BER performance versus a transmission distance when P = 11 and Pt = 15dBmw

Fig. 15
figure 15

BER performance versus the prime number P

Figure 16 illustrates the system BER performance versus the chip rate RC for both the proposed DL-MPC and the MPC when the system multiplicity, M = 16 and prime number P = 11. This figure shows that at the same chip duration TC for the two code sequences DL-MPC and MPC, the proposed one outperforms the MPC at any value of the chip rate, while the BER performance is degraded when the chip rate increases. Also, the system that uses the DL-MPC can work with BER below the optimum value 10–9 if the chip rate does not exceed 7.8 Gchip/sec instead of 4.5 Gchip/s for the system that uses the MPC, this due to the difference in code weight between the DL-MPC and the MPC. Taking into consideration the optimum BER performance value and the effect of system multiplicity M, Fig. 17 presents the system throughput users product against the number of active users N in case of using the DL-MPC and the MPC. The results show that at any value of N, the system throughput product decreases as the system multiplicity increases. Moreover, the results illustrate that at M = 8, the throughput product slightly increases as the number of active users N increases. This due to the dependence of N, the code correlation coefficients and the code length L on the prime number P (i. e., N, L are depending on P2 and the system throughput product depends on N/L).
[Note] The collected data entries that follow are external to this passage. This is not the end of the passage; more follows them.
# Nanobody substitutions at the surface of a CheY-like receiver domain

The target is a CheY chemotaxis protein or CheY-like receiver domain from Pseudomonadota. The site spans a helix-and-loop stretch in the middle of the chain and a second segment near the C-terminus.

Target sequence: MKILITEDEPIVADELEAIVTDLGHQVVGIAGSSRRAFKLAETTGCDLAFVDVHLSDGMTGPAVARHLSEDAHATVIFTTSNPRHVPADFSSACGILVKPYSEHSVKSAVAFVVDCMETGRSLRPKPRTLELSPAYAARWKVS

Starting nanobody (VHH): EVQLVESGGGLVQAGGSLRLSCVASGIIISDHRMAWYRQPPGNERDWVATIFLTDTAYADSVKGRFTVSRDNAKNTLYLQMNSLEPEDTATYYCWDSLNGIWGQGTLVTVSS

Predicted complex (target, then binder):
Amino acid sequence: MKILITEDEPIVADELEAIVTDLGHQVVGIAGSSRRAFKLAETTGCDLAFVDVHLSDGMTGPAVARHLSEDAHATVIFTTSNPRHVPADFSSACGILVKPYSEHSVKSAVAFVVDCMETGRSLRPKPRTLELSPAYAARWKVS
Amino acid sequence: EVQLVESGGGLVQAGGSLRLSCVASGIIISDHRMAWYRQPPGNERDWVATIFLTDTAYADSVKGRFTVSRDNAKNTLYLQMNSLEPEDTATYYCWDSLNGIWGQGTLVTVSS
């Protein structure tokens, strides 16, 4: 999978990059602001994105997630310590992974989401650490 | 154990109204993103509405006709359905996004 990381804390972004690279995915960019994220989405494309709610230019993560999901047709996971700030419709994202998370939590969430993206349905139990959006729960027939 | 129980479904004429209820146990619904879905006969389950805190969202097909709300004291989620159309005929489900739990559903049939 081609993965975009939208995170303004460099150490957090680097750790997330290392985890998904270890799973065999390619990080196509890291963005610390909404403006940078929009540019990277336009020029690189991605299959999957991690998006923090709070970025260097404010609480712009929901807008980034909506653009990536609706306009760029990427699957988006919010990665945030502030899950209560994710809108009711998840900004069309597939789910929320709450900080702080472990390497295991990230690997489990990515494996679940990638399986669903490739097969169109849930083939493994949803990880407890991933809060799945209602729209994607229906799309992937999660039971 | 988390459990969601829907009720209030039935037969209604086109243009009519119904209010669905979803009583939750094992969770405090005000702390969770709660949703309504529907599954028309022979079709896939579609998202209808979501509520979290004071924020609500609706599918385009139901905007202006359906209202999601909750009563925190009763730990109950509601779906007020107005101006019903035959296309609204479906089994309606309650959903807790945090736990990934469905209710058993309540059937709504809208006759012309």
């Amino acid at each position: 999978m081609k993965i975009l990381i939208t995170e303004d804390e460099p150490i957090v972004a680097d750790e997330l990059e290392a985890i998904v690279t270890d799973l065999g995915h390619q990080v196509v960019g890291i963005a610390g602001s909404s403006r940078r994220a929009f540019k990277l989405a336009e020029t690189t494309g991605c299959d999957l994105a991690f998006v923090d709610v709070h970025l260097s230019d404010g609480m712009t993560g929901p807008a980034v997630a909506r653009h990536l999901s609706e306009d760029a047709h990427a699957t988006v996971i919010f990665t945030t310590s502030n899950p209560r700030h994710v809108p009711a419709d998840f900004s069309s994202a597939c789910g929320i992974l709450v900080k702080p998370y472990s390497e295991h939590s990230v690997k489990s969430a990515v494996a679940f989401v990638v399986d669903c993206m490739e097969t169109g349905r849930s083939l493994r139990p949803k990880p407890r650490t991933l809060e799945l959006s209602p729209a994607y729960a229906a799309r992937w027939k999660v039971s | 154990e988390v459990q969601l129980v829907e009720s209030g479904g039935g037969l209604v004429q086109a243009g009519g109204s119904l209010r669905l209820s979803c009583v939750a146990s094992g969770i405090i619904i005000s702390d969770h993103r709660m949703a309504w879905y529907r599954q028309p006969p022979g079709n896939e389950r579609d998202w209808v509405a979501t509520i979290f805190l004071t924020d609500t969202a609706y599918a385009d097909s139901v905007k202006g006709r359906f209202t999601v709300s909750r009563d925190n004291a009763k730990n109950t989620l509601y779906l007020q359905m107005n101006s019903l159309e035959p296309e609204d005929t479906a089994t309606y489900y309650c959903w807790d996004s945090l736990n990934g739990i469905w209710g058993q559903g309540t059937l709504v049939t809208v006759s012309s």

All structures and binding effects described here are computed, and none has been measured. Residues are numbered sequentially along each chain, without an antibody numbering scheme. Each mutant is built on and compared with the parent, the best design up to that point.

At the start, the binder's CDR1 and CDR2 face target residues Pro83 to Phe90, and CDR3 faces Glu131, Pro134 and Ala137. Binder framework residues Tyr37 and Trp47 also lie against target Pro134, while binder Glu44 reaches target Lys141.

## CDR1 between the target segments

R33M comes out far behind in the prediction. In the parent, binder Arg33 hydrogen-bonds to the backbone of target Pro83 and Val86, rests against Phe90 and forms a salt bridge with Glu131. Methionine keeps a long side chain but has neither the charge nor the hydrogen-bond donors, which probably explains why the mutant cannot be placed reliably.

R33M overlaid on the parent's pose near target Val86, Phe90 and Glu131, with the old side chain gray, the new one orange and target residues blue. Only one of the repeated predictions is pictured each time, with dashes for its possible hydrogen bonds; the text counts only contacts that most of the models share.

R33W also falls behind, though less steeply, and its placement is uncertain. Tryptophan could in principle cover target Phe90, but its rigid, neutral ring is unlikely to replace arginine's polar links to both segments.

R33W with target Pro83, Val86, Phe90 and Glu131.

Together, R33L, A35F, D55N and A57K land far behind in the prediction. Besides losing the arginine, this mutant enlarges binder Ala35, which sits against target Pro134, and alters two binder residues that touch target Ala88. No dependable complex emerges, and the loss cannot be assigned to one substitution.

Finally, the system throughput product in case of DL-MPC outperforms the product in case of MPC due to the difference in the chip rate illustrated in the previous results in Fig. 16.

Fig. 16
figure 16

BER performance versus the chip rate when P = 11 and M = 16

Fig. 17
figure 17

Users throughput product versus the number of active users

6 Conclusions

This paper introduced the design analysis and the construction of a coherent homodyne BPSK-OCDMA transceiver based on a new spreading code sequence called DL-MPC. This transceiver has been utilized in the OWC system to improve its BER performance, enhancing system security and system throughput. The MUI and all link losses were considered in the BER PERFORMANCE ANALYSIS. The OWC system model, based on the DL-MPC and BPSK coherent homodyne transceiver scheme, has been analyzed. In the BPSK coherent system, the MZI is used to phase modulate the data and demodulate the received signal. The effect of the coding parameters, system multiplicity, number of active users sharing the system, amount of transmitted power, transmission distance and chip rate on the overall system performance, have also been discussed. Moreover, this paper provides a proposed code that gives an efficient correlation characteristic compared to the other existing codes. This code sequence was constructed with a long length and higher weight to enhance communication security and improve the system BER performance respectively. The OWC system that uses the new code can accommodate a larger number of active users at an acceptable BER performance of 10–9. In addition, the system can communicate over 5 km transmission distance at BER performance below the 10–9 BER level when the transmitted power equals 15 dBm. Furthermore, the system BER performance is improved when increasing the prime number, while it degrades when the chip rate increases. The system throughput has been analyzed and simulated based on the new code parameters and the results indicated that the system capacity is enhanced compared to the results of the other codes. Finally, according to the results presented above, the proposed OWC system, based on the DL-MPC, can be utilized for both multimedia and wireless sensor network applications.